Он сел за стол, обмакнул перо, подперся рукой и задумался. Но все его усилия были напрасны. Ему ничего не приходило в голову.
Однако он не унывал. «Ничего, – подумал он, – у меня просто нет навыка. Этому надо научиться, как всякому ремеслу. Кто-нибудь должен направить мои первые шаги. Схожу-ка я к Форестье, – он мне это в десять минут поставит на рельсы».
И он начал одеваться.
Выйдя на улицу, он сообразил, что сейчас нельзя идти к приятелю, – Форестье, наверное, встают поздно. Тогда он решил пройтись не спеша по внешним бульварам.
Еще не было девяти, когда он вошел в освеженный утреннею поливкой парк Монсо. [28]

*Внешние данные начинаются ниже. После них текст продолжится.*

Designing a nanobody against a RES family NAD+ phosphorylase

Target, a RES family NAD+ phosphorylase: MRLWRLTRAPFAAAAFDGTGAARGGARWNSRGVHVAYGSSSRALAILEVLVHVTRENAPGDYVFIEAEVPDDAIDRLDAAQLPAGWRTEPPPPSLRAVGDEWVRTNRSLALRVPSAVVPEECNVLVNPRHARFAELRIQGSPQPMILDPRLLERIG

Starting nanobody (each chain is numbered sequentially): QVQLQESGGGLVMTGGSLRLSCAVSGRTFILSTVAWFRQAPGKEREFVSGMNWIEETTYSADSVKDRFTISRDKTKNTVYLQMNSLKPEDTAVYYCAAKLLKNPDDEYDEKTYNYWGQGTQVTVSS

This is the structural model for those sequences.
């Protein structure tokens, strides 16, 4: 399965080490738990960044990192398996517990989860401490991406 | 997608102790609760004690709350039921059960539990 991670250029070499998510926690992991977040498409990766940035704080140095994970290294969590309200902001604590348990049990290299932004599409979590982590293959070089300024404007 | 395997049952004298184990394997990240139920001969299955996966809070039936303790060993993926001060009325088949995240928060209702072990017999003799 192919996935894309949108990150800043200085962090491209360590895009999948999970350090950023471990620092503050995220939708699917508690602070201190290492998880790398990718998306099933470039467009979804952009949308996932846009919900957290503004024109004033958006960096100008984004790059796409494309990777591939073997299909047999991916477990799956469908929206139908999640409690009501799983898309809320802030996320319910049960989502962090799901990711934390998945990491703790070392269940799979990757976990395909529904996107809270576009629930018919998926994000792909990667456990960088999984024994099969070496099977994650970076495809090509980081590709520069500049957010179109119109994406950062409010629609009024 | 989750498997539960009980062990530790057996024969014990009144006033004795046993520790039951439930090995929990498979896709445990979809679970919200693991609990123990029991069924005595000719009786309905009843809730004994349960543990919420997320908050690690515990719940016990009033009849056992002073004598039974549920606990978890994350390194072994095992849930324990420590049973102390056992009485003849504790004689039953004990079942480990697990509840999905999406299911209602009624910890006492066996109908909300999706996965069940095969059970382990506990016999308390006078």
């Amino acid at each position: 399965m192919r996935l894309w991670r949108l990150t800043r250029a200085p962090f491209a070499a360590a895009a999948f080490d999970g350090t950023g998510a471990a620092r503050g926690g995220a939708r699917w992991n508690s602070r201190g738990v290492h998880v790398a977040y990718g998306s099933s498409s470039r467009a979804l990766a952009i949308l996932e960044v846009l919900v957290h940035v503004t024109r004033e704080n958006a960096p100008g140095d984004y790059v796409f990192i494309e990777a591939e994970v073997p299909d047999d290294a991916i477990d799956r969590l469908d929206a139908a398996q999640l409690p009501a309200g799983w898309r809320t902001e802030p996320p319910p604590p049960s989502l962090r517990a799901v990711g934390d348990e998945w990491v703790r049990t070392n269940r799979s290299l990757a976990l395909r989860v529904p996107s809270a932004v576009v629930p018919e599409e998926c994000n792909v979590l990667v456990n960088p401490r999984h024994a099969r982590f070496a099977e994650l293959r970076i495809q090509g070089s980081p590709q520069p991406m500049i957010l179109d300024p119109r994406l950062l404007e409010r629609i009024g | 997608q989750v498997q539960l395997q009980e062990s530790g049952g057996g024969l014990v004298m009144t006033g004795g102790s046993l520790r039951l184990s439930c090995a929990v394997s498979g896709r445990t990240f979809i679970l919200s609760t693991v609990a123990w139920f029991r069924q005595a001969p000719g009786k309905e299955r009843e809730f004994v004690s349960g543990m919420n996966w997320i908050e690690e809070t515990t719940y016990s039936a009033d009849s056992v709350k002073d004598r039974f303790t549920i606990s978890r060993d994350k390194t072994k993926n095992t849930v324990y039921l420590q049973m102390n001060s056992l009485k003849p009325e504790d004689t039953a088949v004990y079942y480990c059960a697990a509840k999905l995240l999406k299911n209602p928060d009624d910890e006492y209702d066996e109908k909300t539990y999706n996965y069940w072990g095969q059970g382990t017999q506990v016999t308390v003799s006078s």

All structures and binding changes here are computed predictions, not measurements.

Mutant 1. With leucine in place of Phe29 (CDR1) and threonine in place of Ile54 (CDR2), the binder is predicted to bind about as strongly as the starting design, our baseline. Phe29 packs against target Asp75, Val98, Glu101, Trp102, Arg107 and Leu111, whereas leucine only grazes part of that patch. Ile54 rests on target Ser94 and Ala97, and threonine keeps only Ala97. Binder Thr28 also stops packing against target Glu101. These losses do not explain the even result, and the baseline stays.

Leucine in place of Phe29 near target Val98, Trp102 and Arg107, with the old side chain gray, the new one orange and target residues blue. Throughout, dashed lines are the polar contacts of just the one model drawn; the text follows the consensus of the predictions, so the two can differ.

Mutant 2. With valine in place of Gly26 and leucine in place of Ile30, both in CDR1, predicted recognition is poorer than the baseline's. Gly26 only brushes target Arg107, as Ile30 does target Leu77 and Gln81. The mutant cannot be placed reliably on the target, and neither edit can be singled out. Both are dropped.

Он сел на скамейку и снова отдался своим мечтам. Поодаль ходил взад-вперед весьма элегантный молодой человек, по всей вероятности, поджидавший женщину.
И она наконец появилась, в шляпе с опущенной вуалью, торопливым шагом
Нестерпимая жажда любви охватила Дюруа, – жажда благоуханных, изысканных, утонченных любовных переживаний. Он встал и двинулся дальше, думая о Форестье. Вот кому повезло!
28
Парк Монсо – был разбит в конце XVIII в. для Филиппа Эгалите (1747—1793), сына Луи Филиппа Орлеанского (1725—1785), архитектором Луи Кармонтелем (1717—1806); в 1852 г. стал собственностью государства, превратившись в одно из излюбленных мест прогулок парижан.
Он подошел к подъезду в тот самый момент, когда его приятель выходил из дому.
– А, это ты? Так рано? Что у тебя такое?
Дюруа, смущенный тем, что встретил его уже на улице, стал мямлить:
– Да вот… да вот… Ничего у меня не выходит со статьей, со статьей об Алжире, – помнишь, которую мне заказал господин Вальтер? Это неудивительно, ведь я никогда не писал. Здесь тоже нужна сноровка, как и во всяком деле. Я скоро набью себе руку, в этом я не сомневаюсь, но я не знаю, с чего начать, как приступить. Мыслей у меня много, сколько угодно, а выразить их мне не удается.
Он смешался и умолк. Форестье, лукаво улыбаясь, смотрел на него.
– Это мне знакомо.
– Да, через это, я думаю, все должны пройти, – подхватил Дюруа. – Так вот, я к тебе с просьбой… с просьбой помочь моему горю… Ты мне это в десять минут поставишь на рельсы, покажешь, с какой стороны за это браться. Это был бы для меня великолепный урок стилистики, а одному мне не справиться.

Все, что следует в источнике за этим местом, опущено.